*** Opening Records shown ***

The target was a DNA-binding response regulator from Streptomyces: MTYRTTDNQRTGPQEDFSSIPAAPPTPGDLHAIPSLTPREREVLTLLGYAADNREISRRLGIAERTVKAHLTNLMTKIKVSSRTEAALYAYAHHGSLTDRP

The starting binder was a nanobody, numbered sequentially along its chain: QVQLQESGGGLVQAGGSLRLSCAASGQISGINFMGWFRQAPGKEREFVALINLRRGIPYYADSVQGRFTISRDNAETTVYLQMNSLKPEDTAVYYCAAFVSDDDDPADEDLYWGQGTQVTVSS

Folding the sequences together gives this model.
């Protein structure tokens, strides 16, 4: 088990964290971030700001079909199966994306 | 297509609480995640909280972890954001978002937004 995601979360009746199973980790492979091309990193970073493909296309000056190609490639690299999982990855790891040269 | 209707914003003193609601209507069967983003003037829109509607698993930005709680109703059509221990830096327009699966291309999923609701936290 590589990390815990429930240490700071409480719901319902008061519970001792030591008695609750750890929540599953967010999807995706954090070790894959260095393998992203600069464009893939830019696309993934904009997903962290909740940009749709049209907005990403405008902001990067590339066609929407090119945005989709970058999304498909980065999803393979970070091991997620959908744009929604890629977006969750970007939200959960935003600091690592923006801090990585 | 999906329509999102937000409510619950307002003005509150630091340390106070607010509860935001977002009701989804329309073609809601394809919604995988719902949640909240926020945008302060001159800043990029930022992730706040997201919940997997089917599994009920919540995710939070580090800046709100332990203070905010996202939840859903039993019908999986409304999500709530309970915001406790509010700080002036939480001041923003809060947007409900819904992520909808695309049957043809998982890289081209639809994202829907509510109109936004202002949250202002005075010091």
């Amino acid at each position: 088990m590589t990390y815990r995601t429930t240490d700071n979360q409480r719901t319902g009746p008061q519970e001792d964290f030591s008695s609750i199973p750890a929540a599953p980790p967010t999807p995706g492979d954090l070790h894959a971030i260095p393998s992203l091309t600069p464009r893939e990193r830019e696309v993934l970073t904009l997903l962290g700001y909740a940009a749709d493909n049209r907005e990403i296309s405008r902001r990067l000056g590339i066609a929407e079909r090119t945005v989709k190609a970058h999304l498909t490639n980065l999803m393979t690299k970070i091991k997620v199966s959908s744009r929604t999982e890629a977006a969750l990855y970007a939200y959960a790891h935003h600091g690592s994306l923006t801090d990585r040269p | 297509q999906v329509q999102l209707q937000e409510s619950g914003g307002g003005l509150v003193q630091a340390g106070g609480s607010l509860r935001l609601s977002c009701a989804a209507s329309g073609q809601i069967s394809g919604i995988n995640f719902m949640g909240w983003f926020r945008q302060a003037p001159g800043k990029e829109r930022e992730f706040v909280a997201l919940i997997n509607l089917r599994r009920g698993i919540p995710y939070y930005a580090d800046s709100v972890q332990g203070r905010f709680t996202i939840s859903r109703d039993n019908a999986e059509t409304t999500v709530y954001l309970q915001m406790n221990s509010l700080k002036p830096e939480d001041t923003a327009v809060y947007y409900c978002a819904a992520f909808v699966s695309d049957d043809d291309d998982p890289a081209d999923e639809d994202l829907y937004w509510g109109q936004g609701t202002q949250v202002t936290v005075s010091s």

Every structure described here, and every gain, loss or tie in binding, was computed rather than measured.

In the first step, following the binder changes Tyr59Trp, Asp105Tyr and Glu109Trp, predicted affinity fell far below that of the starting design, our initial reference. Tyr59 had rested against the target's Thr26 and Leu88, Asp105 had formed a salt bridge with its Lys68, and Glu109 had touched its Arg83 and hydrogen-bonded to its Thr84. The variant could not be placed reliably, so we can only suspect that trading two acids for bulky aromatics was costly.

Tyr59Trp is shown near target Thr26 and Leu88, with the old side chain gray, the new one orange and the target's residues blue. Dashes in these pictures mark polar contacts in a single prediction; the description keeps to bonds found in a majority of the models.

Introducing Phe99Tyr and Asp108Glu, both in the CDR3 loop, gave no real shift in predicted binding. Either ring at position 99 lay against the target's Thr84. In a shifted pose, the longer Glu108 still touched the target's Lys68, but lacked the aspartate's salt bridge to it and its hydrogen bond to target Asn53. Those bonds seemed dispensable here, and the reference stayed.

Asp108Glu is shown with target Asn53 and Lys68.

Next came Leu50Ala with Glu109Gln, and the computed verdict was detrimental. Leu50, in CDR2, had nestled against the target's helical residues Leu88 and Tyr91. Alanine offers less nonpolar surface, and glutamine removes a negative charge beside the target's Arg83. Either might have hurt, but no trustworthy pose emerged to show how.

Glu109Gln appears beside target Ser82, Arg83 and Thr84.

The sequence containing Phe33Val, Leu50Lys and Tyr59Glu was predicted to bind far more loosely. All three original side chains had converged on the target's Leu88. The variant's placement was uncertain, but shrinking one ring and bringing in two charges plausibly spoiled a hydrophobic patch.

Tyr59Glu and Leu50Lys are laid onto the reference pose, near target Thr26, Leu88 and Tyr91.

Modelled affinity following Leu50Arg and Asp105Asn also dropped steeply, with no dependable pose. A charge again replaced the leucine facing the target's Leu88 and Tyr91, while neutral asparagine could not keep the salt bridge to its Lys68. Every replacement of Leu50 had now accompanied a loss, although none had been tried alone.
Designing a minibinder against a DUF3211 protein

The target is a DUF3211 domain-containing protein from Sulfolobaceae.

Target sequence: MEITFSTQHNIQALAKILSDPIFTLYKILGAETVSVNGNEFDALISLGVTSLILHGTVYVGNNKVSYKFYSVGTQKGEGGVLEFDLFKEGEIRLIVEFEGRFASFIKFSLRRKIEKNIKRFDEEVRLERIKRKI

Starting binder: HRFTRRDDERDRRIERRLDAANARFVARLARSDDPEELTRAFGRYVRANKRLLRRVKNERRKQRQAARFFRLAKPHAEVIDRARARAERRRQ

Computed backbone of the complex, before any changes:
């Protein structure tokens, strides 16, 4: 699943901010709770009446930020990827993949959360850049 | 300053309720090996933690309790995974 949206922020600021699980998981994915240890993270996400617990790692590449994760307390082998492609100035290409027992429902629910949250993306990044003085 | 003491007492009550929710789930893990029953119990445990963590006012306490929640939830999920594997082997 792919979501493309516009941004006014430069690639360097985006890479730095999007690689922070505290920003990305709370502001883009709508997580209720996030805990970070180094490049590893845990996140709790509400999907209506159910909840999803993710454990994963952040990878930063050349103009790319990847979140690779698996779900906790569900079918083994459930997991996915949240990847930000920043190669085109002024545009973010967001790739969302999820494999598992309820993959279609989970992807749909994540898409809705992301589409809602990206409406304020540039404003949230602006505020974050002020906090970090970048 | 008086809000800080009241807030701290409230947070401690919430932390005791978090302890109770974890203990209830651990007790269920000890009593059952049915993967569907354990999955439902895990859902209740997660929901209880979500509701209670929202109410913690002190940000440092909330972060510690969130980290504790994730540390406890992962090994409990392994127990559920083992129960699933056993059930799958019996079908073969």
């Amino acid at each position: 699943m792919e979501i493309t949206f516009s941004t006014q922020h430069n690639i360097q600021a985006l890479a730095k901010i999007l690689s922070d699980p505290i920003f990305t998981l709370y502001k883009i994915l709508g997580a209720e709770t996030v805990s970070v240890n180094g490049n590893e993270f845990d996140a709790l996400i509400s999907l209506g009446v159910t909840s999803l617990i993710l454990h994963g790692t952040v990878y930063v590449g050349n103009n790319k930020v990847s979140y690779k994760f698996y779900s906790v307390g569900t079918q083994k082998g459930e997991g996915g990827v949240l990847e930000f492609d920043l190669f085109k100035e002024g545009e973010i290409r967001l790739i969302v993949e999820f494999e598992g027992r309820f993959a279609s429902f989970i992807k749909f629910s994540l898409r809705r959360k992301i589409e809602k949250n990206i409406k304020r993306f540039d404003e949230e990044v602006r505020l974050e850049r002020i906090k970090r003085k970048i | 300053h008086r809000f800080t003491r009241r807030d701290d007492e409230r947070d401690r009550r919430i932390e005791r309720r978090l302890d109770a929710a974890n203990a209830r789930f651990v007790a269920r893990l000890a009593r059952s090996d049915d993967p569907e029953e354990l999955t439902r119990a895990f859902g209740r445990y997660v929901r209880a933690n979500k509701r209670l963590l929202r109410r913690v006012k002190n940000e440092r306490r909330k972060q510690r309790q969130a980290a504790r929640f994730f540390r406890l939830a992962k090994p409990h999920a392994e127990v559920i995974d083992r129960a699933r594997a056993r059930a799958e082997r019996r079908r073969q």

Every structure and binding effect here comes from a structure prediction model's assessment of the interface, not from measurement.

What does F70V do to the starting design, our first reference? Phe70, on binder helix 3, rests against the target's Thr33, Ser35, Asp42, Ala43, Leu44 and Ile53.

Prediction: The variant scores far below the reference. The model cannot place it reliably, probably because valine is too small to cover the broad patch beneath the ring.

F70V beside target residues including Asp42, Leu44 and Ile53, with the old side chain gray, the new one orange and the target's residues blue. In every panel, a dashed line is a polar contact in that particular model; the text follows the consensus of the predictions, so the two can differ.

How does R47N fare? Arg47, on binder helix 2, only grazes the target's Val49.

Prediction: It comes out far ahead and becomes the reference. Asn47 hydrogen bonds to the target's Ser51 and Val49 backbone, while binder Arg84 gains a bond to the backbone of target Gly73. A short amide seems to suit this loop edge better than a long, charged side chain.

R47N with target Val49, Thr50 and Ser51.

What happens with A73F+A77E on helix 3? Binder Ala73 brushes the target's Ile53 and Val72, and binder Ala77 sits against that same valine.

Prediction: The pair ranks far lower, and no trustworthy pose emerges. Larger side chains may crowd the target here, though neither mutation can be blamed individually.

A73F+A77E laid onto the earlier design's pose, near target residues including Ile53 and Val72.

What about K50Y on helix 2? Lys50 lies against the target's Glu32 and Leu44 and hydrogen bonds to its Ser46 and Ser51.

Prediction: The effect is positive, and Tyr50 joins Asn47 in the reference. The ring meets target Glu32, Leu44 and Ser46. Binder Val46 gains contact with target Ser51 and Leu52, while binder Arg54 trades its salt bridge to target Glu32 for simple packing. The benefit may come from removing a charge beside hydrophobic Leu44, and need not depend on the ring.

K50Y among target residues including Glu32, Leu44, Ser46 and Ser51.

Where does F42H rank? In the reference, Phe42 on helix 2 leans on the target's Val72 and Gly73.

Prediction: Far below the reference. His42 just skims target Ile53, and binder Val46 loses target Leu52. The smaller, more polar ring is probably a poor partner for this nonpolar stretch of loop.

*** Closing Records shown ***

#### [About this task]
Reproduce the records above exactly, from the first line through the line containing "Folding the sequences", and output nothing else.

#### [Answer space]
The target was a DNA-binding response regulator from Streptomyces: MTYRTTDNQRTGPQEDFSSIPAAPPTPGDLHAIPSLTPREREVLTLLGYAADNREISRRLGIAERTVKAHLTNLMTKIKVSSRTEAALYAYAHHGSLTDRP

The starting binder was a nanobody, numbered sequentially along its chain: QVQLQESGGGLVQAGGSLRLSCAASGQISGINFMGWFRQAPGKEREFVALINLRRGIPYYADSVQGRFTISRDNAETTVYLQMNSLKPEDTAVYYCAAFVSDDDDPADEDLYWGQGTQVTVSS

Folding the sequences together gives this model.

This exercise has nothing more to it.